## [PROBLEM DETAILS]
Below are some records; output exactly the lines from the line with "structure tokens, strides" to the line with "Numbering is sequential", both ends kept, and nothing more.
++++++++
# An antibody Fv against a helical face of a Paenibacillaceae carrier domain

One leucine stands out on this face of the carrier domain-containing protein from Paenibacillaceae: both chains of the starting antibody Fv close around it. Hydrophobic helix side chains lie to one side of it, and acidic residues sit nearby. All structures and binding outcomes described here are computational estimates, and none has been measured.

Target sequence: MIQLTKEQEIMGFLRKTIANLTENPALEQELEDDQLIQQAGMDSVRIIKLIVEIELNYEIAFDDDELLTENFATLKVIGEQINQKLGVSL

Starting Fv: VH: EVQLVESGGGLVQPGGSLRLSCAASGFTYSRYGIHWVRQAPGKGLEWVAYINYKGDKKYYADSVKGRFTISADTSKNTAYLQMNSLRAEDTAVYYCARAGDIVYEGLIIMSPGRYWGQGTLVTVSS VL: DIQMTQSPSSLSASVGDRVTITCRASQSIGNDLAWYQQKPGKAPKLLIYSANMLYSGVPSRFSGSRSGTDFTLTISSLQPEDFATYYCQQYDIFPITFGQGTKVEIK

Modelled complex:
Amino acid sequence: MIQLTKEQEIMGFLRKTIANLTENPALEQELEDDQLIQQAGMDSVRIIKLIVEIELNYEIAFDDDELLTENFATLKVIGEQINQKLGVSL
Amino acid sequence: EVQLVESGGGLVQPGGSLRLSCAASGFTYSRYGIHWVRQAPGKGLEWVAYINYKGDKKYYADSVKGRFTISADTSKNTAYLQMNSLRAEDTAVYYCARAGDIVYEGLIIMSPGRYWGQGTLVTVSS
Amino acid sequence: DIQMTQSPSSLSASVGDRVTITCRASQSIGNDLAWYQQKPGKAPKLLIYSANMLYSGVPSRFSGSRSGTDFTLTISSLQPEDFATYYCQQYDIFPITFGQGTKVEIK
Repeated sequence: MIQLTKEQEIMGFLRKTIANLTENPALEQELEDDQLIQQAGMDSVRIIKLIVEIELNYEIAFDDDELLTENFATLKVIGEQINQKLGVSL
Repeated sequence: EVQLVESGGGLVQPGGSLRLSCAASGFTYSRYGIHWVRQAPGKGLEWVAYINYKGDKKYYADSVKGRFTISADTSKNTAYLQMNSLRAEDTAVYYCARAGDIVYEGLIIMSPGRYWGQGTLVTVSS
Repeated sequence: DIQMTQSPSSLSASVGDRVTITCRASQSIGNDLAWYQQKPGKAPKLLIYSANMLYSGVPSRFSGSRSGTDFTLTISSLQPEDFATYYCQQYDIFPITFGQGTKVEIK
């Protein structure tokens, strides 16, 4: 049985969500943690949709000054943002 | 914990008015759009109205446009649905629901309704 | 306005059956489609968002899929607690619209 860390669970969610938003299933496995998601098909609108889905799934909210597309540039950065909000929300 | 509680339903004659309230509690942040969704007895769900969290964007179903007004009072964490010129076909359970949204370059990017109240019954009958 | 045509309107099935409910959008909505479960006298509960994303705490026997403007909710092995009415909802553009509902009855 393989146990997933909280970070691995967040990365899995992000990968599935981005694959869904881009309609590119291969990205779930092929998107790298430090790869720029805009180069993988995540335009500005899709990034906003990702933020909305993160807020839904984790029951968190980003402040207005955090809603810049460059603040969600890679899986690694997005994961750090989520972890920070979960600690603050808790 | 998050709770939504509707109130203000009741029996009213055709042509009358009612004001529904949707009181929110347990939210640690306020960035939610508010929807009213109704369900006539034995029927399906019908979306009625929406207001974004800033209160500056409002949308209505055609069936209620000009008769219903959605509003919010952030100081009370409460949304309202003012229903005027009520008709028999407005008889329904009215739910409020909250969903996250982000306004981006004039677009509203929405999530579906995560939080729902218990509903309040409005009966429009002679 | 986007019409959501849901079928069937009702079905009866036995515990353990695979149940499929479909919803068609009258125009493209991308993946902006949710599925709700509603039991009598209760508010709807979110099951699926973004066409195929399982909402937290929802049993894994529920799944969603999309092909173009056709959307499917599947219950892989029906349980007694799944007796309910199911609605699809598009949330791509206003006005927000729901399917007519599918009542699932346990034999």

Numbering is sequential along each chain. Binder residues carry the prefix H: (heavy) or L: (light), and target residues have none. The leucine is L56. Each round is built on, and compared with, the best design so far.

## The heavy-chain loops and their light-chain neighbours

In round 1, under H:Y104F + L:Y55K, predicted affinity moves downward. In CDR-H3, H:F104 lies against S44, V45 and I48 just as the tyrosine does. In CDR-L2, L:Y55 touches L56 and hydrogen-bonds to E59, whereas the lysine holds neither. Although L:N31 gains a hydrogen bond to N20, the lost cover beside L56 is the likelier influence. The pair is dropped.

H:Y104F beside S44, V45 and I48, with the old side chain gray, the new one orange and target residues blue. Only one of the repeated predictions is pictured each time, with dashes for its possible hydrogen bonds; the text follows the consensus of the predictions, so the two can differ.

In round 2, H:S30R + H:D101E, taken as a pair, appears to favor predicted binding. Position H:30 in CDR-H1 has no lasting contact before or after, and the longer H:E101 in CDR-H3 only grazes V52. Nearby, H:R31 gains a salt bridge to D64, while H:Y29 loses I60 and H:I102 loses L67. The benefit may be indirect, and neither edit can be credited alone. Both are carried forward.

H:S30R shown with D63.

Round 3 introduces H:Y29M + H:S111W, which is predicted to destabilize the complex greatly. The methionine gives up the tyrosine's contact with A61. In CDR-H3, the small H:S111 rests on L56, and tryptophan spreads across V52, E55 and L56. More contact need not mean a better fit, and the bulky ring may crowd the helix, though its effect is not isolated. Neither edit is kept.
++++++++
## [EXPECTED ANSWER]
């Protein structure tokens, strides 16, 4: 049985969500943690949709000054943002 | 914990008015759009109205446009649905629901309704 | 306005059956489609968002899929607690619209 860390669970969610938003299933496995998601098909609108889905799934909210597309540039950065909000929300 | 509680339903004659309230509690942040969704007895769900969290964007179903007004009072964490010129076909359970949204370059990017109240019954009958 | 045509309107099935409910959008909505479960006298509960994303705490026997403007909710092995009415909802553009509902009855 393989146990997933909280970070691995967040990365899995992000990968599935981005694959869904881009309609590119291969990205779930092929998107790298430090790869720029805009180069993988995540335009500005899709990034906003990702933020909305993160807020839904984790029951968190980003402040207005955090809603810049460059603040969600890679899986690694997005994961750090989520972890920070979960600690603050808790 | 998050709770939504509707109130203000009741029996009213055709042509009358009612004001529904949707009181929110347990939210640690306020960035939610508010929807009213109704369900006539034995029927399906019908979306009625929406207001974004800033209160500056409002949308209505055609069936209620000009008769219903959605509003919010952030100081009370409460949304309202003012229903005027009520008709028999407005008889329904009215739910409020909250969903996250982000306004981006004039677009509203929405999530579906995560939080729902218990509903309040409005009966429009002679 | 986007019409959501849901079928069937009702079905009866036995515990353990695979149940499929479909919803068609009258125009493209991308993946902006949710599925709700509603039991009598209760508010709807979110099951699926973004066409195929399982909402937290929802049993894994529920799944969603999309092909173009056709959307499917599947219950892989029906349980007694799944007796309910199911609605699809598009949330791509206003006005927000729901399917007519599918009542699932346990034999």

Numbering is sequential along each chain. Binder residues carry the prefix H: (heavy) or L: (light), and target residues have none. The leucine is L56. Each round is built on, and compared with, the best design so far.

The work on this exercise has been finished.